→ **REQUIRED ACTION**:
Your job is to set down the stretch of entries that opens with the line containing "Heavy Y101L, laid" and closes with the line containing "Q: And heavy". Keep both end lines, copy each exactly, and add nothing.
[Start of section]
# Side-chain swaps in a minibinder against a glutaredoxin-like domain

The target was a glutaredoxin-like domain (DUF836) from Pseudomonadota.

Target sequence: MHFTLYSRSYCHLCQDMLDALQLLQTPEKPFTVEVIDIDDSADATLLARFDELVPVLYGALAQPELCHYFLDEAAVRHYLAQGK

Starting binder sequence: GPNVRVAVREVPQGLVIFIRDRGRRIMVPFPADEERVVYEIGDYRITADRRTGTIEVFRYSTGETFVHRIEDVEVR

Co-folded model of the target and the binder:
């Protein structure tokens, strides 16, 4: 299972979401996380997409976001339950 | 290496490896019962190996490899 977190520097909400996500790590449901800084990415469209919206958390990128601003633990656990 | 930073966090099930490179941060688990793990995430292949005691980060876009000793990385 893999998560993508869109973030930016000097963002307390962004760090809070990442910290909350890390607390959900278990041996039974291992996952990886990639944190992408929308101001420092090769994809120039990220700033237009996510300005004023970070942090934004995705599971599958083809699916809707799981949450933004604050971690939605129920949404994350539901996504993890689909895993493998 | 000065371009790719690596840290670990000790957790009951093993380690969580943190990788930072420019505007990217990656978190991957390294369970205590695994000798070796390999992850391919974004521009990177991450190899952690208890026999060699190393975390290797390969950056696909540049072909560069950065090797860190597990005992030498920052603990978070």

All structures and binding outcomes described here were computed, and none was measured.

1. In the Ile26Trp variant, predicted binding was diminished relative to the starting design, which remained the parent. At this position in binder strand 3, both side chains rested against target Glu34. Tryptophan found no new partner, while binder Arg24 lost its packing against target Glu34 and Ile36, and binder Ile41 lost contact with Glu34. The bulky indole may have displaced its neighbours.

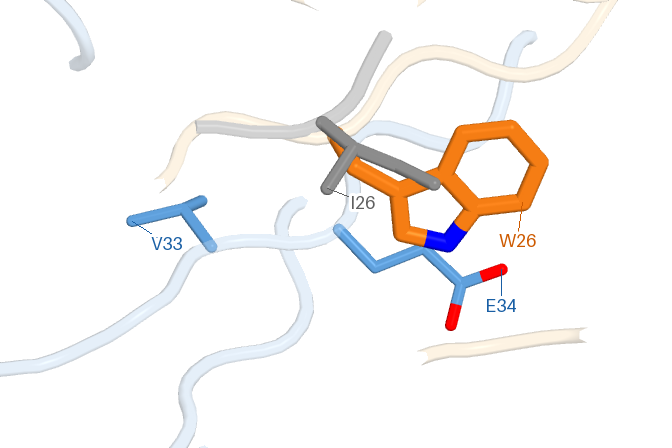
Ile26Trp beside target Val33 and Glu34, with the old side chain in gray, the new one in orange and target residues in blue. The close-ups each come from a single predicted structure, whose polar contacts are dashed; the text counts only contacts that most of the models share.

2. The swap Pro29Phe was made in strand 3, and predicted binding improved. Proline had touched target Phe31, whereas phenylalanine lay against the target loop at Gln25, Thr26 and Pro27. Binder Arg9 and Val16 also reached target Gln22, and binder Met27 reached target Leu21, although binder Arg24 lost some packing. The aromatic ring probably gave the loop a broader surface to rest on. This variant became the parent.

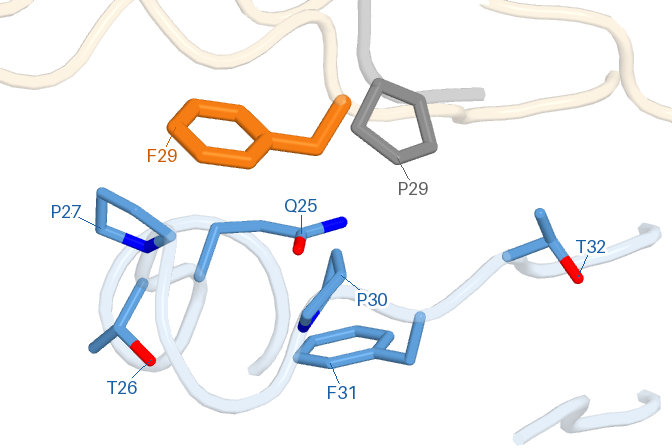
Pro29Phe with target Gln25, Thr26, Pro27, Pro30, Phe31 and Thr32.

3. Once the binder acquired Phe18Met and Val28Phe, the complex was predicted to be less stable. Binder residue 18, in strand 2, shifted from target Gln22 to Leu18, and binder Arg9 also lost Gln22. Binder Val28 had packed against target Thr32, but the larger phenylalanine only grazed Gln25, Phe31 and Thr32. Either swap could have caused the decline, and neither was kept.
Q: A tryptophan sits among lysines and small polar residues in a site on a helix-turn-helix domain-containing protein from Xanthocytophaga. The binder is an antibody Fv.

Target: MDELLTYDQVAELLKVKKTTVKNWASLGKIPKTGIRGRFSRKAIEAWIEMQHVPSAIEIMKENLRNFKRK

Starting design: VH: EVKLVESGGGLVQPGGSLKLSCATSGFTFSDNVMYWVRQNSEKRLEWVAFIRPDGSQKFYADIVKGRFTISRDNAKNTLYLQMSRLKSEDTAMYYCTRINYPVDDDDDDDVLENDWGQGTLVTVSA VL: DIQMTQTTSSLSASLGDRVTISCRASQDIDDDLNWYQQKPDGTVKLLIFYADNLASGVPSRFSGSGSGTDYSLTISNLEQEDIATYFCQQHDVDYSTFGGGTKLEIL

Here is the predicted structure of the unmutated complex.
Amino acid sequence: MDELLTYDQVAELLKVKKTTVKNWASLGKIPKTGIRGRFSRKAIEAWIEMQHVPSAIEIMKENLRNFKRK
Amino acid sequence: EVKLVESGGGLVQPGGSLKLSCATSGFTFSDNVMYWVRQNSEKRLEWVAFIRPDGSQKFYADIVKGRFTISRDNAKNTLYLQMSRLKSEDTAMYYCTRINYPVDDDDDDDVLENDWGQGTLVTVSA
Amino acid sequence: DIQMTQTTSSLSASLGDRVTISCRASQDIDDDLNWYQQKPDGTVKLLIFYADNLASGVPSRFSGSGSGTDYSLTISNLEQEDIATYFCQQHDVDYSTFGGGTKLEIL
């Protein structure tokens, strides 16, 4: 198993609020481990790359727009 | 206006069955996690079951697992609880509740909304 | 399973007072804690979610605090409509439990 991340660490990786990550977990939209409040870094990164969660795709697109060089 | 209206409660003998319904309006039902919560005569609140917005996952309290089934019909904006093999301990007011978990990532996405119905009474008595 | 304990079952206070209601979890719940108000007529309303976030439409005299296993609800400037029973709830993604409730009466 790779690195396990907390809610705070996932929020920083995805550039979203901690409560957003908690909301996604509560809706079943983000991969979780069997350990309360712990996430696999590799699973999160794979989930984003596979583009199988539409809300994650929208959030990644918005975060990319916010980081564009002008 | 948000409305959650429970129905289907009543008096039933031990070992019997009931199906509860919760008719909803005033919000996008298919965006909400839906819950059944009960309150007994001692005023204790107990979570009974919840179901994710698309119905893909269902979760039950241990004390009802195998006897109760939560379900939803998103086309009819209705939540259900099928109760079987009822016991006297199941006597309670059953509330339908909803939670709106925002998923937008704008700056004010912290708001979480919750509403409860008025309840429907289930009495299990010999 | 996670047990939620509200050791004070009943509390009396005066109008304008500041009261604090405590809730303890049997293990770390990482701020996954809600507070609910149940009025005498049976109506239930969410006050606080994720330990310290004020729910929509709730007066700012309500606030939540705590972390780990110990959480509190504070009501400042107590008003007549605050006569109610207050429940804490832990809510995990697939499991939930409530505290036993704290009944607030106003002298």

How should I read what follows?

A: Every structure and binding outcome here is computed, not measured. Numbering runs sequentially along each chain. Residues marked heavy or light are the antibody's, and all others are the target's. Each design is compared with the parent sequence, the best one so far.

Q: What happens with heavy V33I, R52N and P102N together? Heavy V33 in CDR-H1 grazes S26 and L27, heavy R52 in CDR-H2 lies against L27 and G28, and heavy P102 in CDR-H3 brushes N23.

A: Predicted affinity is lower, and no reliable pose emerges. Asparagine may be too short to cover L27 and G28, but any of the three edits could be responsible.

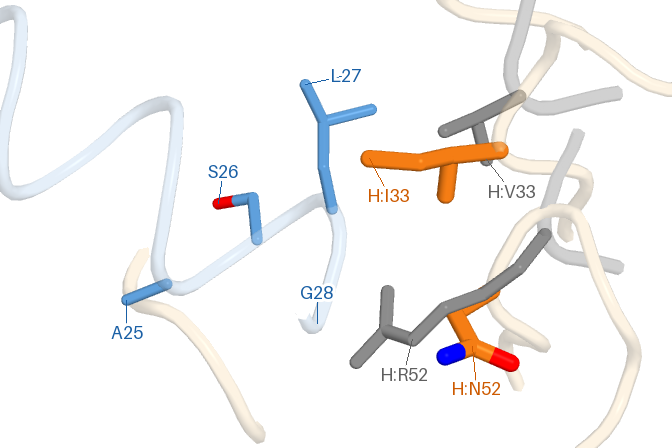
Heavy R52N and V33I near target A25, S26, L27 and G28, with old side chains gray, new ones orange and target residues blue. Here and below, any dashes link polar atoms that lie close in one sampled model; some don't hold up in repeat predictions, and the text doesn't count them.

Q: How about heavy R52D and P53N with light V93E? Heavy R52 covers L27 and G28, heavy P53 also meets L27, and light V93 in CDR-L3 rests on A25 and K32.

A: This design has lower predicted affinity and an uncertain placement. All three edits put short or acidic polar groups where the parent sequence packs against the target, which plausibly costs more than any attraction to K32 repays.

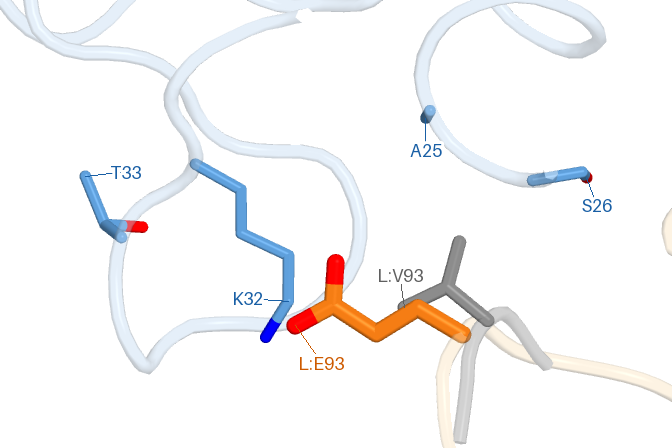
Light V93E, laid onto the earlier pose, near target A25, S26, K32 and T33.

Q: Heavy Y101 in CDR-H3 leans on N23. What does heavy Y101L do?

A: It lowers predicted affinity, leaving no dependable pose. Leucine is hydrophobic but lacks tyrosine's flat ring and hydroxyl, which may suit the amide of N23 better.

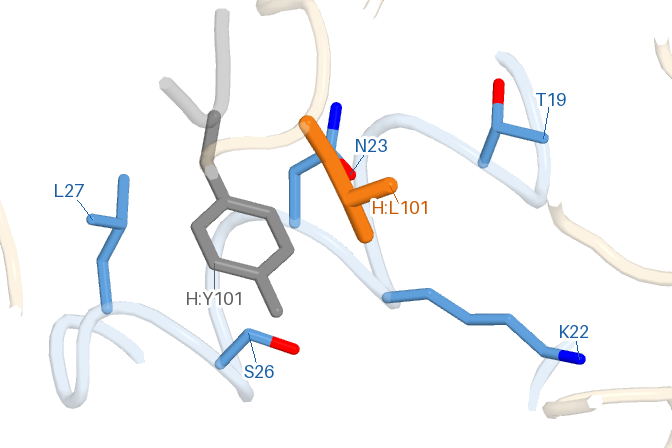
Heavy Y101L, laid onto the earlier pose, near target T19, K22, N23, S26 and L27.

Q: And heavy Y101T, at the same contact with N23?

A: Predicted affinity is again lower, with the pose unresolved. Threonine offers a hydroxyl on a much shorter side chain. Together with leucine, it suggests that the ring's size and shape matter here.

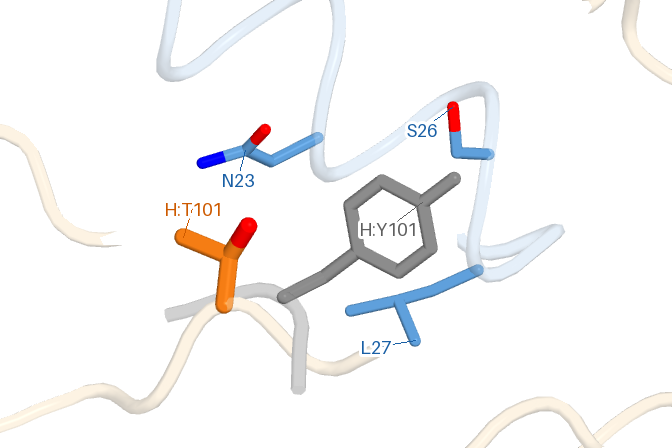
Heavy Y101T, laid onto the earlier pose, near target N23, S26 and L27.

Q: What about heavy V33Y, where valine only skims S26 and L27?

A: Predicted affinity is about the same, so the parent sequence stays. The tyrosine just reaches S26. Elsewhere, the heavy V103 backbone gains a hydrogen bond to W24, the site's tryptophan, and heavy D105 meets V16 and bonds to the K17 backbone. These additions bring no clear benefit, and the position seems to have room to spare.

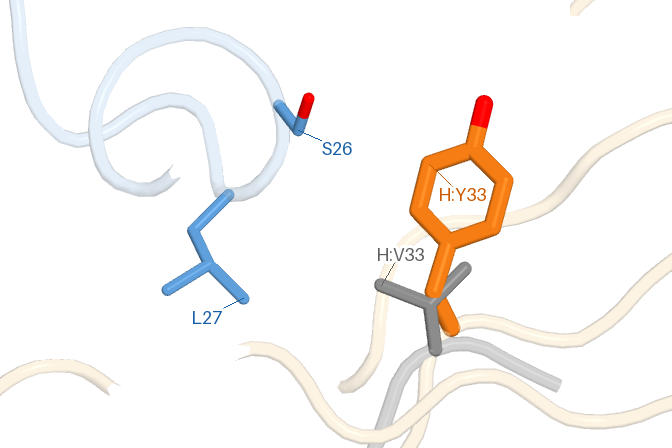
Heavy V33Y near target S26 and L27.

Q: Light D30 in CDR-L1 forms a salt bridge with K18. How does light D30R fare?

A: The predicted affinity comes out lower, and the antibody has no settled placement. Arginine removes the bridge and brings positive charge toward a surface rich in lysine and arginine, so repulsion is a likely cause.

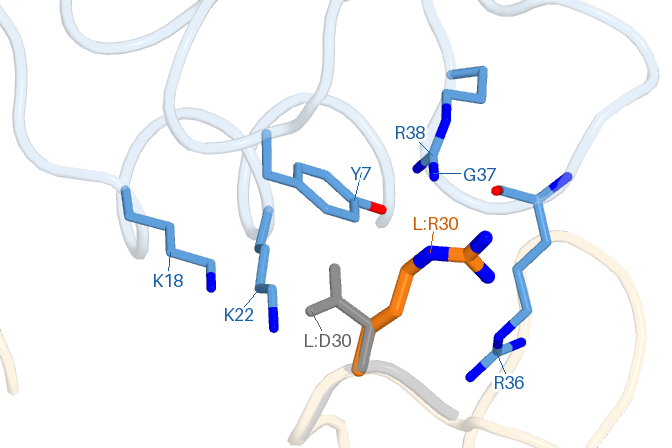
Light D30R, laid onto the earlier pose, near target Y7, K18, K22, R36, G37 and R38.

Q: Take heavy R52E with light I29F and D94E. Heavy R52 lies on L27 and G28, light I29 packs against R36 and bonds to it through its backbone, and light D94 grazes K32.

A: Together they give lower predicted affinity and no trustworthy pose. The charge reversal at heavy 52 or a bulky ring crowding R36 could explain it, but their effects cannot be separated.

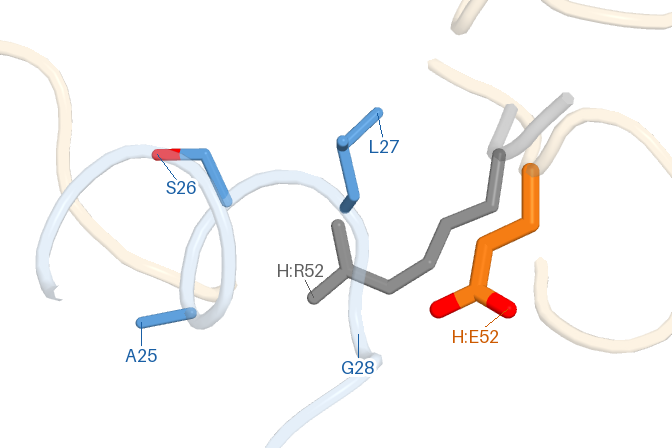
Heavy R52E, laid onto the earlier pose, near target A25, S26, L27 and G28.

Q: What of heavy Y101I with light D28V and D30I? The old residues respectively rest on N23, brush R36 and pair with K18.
[End of section]
→ **COMPLETED TASK**:
Heavy Y101L, laid onto the earlier pose, near target T19, K22, N23, S26 and L27.

Q: And heavy Y101T, at the same contact with N23?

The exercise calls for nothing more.